| Problem statement |
Below is a set of entries. Reproduce exactly the lines from the one containing "VH D to Y at" through the end, both included.

Data items:

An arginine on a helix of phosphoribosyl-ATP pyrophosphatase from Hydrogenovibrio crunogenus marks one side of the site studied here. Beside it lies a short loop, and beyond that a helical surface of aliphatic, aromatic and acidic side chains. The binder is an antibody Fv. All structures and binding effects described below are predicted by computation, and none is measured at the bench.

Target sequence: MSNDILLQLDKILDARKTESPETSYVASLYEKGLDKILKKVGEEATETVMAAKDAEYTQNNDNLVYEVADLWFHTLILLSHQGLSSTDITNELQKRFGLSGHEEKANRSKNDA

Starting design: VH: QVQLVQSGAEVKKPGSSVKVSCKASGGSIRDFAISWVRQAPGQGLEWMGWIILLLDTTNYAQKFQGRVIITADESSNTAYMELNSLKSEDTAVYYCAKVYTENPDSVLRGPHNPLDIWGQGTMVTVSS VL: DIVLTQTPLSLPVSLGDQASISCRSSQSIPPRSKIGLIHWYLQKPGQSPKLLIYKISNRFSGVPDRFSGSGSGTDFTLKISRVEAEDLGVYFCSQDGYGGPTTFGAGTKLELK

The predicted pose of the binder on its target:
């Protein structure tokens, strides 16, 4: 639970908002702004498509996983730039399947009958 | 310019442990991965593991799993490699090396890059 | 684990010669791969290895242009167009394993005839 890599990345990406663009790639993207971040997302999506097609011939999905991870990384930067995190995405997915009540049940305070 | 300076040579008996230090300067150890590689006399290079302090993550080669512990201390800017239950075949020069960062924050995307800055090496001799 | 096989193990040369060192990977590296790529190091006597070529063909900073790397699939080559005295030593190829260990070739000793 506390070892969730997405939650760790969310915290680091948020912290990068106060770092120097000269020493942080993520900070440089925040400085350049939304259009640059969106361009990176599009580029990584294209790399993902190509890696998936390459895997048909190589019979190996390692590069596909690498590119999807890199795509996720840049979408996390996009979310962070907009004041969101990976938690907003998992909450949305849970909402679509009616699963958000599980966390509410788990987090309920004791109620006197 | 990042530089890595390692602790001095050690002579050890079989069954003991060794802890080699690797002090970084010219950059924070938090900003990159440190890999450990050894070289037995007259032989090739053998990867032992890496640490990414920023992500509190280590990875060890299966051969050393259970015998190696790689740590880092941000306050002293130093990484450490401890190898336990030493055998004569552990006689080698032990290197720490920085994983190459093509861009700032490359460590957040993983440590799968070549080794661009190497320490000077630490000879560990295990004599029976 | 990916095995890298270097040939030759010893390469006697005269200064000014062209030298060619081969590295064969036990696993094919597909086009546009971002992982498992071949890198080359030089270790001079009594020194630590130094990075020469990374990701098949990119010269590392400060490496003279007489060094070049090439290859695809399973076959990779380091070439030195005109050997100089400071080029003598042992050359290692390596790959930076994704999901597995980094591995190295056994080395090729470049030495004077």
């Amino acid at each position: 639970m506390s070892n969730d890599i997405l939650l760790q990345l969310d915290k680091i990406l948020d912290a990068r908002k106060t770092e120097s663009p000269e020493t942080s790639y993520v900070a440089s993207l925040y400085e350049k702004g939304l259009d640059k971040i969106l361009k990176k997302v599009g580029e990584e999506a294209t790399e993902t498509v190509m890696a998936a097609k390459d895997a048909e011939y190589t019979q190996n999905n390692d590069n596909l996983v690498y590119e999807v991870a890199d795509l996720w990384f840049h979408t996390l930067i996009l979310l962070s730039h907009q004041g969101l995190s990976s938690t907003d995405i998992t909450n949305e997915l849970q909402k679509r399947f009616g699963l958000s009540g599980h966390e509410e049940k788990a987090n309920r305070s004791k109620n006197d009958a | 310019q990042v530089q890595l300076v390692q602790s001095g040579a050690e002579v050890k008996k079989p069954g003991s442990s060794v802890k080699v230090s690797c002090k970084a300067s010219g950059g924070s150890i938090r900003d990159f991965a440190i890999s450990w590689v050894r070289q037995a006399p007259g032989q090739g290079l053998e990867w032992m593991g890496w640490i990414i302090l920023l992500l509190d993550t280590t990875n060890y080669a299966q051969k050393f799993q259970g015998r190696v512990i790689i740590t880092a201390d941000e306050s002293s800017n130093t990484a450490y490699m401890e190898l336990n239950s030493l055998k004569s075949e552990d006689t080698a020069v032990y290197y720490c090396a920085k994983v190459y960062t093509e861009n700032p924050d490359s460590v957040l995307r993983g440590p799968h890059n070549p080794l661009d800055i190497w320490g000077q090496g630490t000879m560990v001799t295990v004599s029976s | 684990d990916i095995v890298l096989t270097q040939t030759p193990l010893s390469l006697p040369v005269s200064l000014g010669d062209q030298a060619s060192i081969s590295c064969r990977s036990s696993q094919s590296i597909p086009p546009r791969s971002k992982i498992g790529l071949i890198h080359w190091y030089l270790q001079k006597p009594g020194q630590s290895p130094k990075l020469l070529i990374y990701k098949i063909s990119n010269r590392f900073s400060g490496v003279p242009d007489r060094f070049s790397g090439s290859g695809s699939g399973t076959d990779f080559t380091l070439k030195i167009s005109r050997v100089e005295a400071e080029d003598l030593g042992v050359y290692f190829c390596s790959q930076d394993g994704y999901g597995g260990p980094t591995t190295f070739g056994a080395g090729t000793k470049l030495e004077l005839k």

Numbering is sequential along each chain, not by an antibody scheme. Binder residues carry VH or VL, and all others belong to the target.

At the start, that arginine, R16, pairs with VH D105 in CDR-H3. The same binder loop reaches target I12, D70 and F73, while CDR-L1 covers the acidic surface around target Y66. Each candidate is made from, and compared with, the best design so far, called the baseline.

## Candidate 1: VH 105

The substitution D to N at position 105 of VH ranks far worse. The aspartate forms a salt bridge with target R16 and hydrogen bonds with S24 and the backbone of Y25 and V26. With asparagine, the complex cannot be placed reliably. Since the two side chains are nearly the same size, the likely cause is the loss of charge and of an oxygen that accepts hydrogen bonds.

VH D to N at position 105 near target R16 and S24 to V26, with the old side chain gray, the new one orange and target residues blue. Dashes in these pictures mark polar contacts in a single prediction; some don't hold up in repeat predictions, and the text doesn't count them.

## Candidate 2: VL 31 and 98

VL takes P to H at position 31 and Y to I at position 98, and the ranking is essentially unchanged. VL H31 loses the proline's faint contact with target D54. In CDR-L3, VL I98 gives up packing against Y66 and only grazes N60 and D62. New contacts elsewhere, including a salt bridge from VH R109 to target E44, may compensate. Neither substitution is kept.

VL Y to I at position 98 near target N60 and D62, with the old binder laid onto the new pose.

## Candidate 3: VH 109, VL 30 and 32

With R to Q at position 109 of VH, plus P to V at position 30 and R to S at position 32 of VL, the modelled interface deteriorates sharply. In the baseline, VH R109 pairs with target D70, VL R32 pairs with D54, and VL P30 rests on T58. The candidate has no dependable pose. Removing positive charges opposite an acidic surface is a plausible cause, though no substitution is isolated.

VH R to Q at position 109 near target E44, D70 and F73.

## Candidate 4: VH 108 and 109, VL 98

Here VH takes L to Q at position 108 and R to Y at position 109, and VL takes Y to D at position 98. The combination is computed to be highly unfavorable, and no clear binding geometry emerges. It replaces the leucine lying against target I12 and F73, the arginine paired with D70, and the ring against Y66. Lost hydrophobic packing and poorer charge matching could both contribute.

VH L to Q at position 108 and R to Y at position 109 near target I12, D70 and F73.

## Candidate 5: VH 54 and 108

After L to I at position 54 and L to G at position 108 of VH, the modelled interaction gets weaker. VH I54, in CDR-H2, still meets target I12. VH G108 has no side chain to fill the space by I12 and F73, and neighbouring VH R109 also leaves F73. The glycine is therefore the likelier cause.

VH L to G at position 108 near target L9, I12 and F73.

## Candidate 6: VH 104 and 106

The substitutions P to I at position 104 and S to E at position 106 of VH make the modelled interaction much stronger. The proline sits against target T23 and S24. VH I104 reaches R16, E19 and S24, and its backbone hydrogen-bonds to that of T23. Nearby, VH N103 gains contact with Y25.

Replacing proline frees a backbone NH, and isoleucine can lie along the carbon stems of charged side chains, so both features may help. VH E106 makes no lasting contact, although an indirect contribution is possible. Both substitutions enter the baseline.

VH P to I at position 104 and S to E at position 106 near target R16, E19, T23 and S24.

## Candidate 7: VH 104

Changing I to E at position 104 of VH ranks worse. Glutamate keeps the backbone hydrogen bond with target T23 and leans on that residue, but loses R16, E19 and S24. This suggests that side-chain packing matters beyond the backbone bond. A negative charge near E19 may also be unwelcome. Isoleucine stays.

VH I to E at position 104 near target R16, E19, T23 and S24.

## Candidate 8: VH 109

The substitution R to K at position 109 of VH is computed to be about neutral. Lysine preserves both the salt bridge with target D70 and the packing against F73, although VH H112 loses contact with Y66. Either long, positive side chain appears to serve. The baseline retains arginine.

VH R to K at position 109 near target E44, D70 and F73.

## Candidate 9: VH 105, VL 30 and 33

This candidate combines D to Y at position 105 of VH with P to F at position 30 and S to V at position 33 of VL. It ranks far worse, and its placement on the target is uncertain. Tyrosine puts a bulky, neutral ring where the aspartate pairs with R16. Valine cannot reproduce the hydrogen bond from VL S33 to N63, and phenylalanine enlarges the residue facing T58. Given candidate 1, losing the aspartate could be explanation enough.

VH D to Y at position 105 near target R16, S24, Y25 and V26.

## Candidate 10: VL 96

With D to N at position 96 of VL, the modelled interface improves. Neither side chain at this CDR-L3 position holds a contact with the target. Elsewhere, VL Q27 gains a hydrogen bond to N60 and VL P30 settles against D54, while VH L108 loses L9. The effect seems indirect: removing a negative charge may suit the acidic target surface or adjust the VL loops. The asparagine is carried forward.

| Output for this task |
VH D to Y at position 105 near target R16, S24, Y25 and V26.

## Candidate 10: VL 96

With D to N at position 96 of VL, the modelled interface improves. Neither side chain at this CDR-L3 position holds a contact with the target. Elsewhere, VL Q27 gains a hydrogen bond to N60 and VL P30 settles against D54, while VH L108 loses L9. The effect seems indirect: removing a negative charge may suit the acidic target surface or adjust the VL loops. The asparagine is carried forward.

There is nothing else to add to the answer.